Since 2008, various area churches begin their Mother's Day services with a Pin-a-Sister ceremony. Speakers and survivors encourage all women to get mammograms and preform monthly self-exams. And if their message doesn't reach the mother, they hope to reach a family member. “Because most will attend church on Mother's Day,” Rawls said.
During the ceremony, guest speakers will address the congregation for approximately 10 minutes. The families and the congregation pledge to visit a doctor and read the literature. Along with each packet is a small pink ribbon pin. “I ask them to pin each other,”Rawls said. “After they have the mammogram, they return their pin.”
Rawls uses this method as a source of accountability. “It encourages them to return something they were given,” she said.
The event also helps with support. “We want to let people know there is help,” Rawls said. “It is important to take care of your health.”
According to medical oncologist and founder of Cancer Care Specialists of Central Illinois, S.C., Dr. James L. Wade III, area physicians work together to make sure patients have no excuses. “In Central Illinois, there has been great effort through the physician community to see all patients.”

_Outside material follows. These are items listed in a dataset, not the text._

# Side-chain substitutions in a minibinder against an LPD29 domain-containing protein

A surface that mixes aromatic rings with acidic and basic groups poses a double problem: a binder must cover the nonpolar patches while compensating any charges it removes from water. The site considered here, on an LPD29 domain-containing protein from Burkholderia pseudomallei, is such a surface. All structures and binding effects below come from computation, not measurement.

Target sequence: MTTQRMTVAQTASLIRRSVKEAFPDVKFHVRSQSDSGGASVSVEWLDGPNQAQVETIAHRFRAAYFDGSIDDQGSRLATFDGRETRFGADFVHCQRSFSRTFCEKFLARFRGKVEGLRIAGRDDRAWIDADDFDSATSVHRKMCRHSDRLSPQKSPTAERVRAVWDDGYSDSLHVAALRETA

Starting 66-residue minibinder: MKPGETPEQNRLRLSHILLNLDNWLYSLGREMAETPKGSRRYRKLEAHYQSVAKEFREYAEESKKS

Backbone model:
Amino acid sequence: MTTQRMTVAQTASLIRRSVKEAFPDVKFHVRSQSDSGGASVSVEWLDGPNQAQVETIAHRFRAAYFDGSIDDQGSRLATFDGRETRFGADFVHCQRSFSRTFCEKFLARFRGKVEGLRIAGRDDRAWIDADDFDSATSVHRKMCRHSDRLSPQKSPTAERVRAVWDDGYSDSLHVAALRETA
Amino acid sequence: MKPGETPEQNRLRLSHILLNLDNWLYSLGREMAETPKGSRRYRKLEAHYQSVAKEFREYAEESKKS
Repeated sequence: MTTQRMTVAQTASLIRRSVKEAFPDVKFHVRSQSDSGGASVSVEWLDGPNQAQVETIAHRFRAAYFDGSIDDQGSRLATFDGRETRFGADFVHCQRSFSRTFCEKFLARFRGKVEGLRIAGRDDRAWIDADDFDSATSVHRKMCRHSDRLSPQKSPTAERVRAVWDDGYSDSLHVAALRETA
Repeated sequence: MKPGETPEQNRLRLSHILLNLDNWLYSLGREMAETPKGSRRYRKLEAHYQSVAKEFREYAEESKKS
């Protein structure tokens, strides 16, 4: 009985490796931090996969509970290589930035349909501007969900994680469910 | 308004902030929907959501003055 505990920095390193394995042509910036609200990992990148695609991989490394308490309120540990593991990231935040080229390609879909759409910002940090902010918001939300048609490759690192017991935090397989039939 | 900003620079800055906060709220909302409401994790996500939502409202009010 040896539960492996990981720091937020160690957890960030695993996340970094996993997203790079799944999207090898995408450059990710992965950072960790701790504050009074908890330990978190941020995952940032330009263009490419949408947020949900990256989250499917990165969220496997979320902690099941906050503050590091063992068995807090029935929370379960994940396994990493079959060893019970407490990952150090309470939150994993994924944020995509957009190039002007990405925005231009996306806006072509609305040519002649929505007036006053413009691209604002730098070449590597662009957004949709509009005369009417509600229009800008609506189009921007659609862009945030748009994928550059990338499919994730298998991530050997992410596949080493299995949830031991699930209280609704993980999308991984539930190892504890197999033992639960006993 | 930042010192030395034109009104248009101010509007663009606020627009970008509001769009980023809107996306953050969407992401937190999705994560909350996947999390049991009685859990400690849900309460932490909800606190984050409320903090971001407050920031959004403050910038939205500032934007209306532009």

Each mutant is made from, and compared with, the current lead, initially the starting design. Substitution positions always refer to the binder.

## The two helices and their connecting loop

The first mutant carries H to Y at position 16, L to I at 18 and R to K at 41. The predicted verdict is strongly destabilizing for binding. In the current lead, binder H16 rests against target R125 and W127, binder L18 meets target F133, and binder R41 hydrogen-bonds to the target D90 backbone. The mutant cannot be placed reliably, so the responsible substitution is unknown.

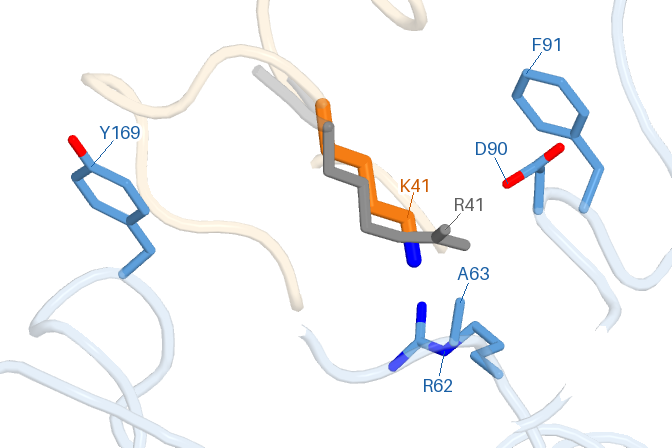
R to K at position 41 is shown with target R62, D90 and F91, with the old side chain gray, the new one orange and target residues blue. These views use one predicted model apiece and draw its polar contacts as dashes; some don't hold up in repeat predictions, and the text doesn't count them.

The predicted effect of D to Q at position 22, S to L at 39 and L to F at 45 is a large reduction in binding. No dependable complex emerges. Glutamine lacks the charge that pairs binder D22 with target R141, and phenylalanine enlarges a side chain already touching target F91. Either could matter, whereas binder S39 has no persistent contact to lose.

Black women have a slightly lower rate of breast cancer than Caucasian women. “But the chance of dying of breast cancer is higher,” Wade said. “It's not well understood.”
Wade said the most likely reason is that black women may not have access to screening where earlier diagnosis can be made. Physicians know the treatment is more effective if the cancer is found early. If the patient has a later diagnosis, the outcome is worse. He said cost should not be factor.
“The access to care is there, if you go through the door,” Wade said. “But people are afraid to go through the door.”
Fear is a major factor in the rise of cancer deaths. Whether it is fear of the illness or fear of the medical intervention, many are reluctant to visit a doctor.
Biology may also be a factor in the high death rate of black women. African American women are more prone to a particular aggressive form of breast cancer called triple negative breast cancer. This type of cancer behaves more aggressively and is less sensitive to standard treatments.
Wade reiterates the importance of early detection. “The early the diagnosis makes a difference,” he said.
Rawls understands this is an obstacle for her friends and family. “They put it off,” she said. “By the time you are diagnosed, you could be in second or third stage.”
If a patient feels a lump in between their regular mammograms, she should get it checked out.
“In Macon County, we have great resources that will help anyone,” Wade said.